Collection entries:
════════
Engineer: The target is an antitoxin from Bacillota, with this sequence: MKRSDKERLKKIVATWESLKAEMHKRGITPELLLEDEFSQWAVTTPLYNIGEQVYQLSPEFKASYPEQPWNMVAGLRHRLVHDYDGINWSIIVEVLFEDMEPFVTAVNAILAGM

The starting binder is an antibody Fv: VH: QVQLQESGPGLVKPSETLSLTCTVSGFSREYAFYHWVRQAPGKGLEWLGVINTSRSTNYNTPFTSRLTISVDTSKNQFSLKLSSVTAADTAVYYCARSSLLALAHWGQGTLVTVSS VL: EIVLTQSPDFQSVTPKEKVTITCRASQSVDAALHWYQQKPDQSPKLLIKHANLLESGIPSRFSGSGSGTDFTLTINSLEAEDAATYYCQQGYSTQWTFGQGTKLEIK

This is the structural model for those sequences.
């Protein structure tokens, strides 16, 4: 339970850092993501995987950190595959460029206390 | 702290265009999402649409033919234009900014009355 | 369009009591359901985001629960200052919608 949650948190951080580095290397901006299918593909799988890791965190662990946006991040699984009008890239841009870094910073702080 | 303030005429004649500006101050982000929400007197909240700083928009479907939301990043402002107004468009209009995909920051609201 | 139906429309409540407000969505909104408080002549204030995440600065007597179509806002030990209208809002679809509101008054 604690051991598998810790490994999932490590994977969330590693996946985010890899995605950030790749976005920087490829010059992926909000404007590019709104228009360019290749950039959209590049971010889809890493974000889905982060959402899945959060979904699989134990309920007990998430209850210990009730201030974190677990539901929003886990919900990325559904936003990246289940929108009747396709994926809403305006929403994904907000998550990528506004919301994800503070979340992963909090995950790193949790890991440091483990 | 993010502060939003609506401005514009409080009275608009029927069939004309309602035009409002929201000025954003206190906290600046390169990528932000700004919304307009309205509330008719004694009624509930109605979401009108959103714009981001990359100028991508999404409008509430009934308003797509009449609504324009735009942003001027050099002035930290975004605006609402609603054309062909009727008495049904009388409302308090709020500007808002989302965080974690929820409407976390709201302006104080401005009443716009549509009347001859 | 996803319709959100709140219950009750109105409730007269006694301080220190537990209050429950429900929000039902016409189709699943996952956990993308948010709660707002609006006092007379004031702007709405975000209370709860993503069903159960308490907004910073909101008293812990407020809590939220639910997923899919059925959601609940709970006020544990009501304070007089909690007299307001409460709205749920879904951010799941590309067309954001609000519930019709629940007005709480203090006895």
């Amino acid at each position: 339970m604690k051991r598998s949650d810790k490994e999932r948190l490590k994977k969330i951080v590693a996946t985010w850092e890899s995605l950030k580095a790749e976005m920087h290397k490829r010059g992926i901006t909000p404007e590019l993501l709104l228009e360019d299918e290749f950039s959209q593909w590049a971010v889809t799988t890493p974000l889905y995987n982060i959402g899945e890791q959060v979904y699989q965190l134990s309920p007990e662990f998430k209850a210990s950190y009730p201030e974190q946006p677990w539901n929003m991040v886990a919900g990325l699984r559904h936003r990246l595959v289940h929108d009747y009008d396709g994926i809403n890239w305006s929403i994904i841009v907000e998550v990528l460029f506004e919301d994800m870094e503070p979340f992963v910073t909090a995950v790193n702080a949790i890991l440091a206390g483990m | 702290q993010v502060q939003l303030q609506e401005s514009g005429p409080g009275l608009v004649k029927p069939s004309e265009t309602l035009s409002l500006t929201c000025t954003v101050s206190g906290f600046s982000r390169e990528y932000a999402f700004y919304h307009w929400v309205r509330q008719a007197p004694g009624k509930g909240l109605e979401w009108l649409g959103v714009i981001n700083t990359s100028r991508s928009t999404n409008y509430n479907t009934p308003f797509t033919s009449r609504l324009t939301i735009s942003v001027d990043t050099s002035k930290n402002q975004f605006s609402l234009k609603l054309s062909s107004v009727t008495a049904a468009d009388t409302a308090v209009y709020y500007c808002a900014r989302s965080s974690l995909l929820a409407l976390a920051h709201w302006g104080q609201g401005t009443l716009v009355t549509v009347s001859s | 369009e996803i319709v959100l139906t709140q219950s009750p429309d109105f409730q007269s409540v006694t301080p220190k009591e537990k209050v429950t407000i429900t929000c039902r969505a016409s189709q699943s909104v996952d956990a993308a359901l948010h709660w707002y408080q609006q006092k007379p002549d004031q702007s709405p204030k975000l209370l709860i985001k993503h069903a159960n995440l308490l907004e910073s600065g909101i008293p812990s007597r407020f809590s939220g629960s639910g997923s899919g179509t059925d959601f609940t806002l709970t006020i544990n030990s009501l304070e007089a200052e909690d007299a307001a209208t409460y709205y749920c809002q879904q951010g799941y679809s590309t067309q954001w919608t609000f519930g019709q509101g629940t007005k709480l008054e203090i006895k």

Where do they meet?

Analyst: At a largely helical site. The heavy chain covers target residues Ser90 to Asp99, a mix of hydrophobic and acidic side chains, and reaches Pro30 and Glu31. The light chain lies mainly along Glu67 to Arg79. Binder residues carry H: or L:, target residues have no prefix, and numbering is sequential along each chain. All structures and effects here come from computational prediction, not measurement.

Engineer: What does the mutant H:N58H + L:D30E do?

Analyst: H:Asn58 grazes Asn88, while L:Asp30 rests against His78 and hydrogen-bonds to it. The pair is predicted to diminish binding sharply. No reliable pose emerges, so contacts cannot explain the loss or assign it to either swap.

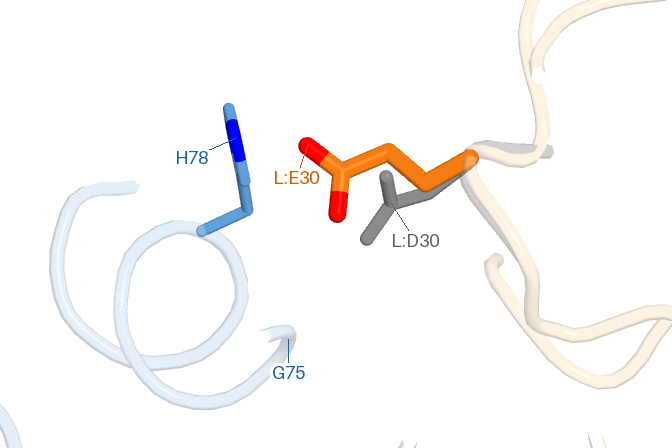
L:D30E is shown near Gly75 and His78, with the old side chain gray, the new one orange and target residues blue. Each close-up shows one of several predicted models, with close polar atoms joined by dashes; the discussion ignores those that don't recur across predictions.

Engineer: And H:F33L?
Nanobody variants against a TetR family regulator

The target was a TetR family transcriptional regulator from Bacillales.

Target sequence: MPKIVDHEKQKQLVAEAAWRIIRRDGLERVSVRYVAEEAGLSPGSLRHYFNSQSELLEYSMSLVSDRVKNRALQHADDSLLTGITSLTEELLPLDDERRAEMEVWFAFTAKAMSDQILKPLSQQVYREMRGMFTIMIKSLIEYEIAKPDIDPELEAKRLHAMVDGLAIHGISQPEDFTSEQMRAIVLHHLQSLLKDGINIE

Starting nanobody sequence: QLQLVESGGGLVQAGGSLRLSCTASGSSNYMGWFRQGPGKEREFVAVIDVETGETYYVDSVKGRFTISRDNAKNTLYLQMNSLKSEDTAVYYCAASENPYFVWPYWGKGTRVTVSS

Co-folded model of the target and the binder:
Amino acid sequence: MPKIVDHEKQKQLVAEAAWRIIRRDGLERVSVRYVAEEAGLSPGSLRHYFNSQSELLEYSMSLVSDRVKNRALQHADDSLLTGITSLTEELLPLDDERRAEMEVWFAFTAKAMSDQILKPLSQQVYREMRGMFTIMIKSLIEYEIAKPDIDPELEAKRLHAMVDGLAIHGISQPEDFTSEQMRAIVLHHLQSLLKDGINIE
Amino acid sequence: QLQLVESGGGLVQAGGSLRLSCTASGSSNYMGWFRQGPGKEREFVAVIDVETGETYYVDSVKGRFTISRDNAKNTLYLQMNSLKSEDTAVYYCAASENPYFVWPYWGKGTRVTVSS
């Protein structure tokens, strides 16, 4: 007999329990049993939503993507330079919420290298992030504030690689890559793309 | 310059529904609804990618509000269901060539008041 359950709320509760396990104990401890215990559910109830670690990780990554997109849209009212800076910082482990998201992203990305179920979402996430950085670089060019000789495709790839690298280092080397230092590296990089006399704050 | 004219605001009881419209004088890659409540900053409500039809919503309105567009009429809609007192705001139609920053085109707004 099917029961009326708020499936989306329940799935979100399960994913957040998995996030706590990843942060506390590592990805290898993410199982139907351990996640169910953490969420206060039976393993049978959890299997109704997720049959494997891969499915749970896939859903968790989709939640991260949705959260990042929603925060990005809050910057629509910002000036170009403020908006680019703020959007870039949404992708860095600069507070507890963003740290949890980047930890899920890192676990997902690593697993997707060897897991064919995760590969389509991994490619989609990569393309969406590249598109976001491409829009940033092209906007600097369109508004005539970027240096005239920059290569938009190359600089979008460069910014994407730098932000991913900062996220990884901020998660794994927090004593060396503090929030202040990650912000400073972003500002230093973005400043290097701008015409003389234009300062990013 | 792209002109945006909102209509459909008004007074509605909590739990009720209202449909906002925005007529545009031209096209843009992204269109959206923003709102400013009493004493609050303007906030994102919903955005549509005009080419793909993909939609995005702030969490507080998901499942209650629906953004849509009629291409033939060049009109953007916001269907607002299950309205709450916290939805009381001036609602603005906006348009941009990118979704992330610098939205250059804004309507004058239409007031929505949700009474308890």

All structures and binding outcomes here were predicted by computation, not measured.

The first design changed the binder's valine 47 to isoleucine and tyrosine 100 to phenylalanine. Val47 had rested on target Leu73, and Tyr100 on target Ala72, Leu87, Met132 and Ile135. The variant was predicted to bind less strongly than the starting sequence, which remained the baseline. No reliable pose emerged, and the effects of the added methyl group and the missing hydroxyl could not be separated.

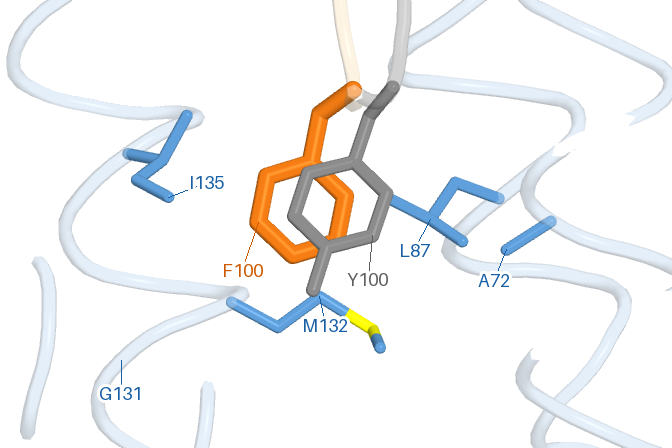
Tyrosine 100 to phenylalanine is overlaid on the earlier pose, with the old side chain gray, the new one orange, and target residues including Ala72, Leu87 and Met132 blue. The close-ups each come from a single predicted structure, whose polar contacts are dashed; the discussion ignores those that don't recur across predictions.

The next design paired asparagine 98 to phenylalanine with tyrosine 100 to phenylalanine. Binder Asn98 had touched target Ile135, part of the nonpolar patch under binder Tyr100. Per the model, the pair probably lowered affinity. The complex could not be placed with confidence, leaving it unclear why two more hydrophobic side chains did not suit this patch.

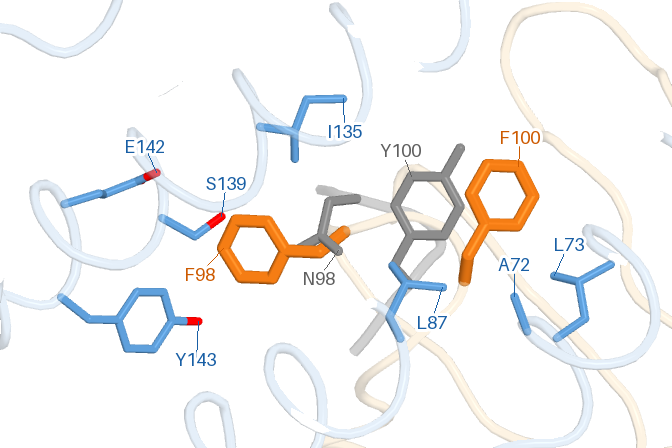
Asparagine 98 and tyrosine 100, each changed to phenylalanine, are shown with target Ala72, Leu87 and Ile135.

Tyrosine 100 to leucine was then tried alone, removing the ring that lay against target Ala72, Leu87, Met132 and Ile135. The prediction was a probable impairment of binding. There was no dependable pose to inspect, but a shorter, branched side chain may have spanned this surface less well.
════════
| EXERCISE INSTRUCTIONS |
Keeping every character as it is, restate the lines above that run from the line with "The starting binder" through the line with "This is the", both included, and nothing else.

| SOLVED EXERCISE |
The starting binder is an antibody Fv: VH: QVQLQESGPGLVKPSETLSLTCTVSGFSREYAFYHWVRQAPGKGLEWLGVINTSRSTNYNTPFTSRLTISVDTSKNQFSLKLSSVTAADTAVYYCARSSLLALAHWGQGTLVTVSS VL: EIVLTQSPDFQSVTPKEKVTITCRASQSVDAALHWYQQKPDQSPKLLIKHANLLESGIPSRFSGSGSGTDFTLTINSLEAEDAATYYCQQGYSTQWTFGQGTKLEIK

This is the structural model for those sequences.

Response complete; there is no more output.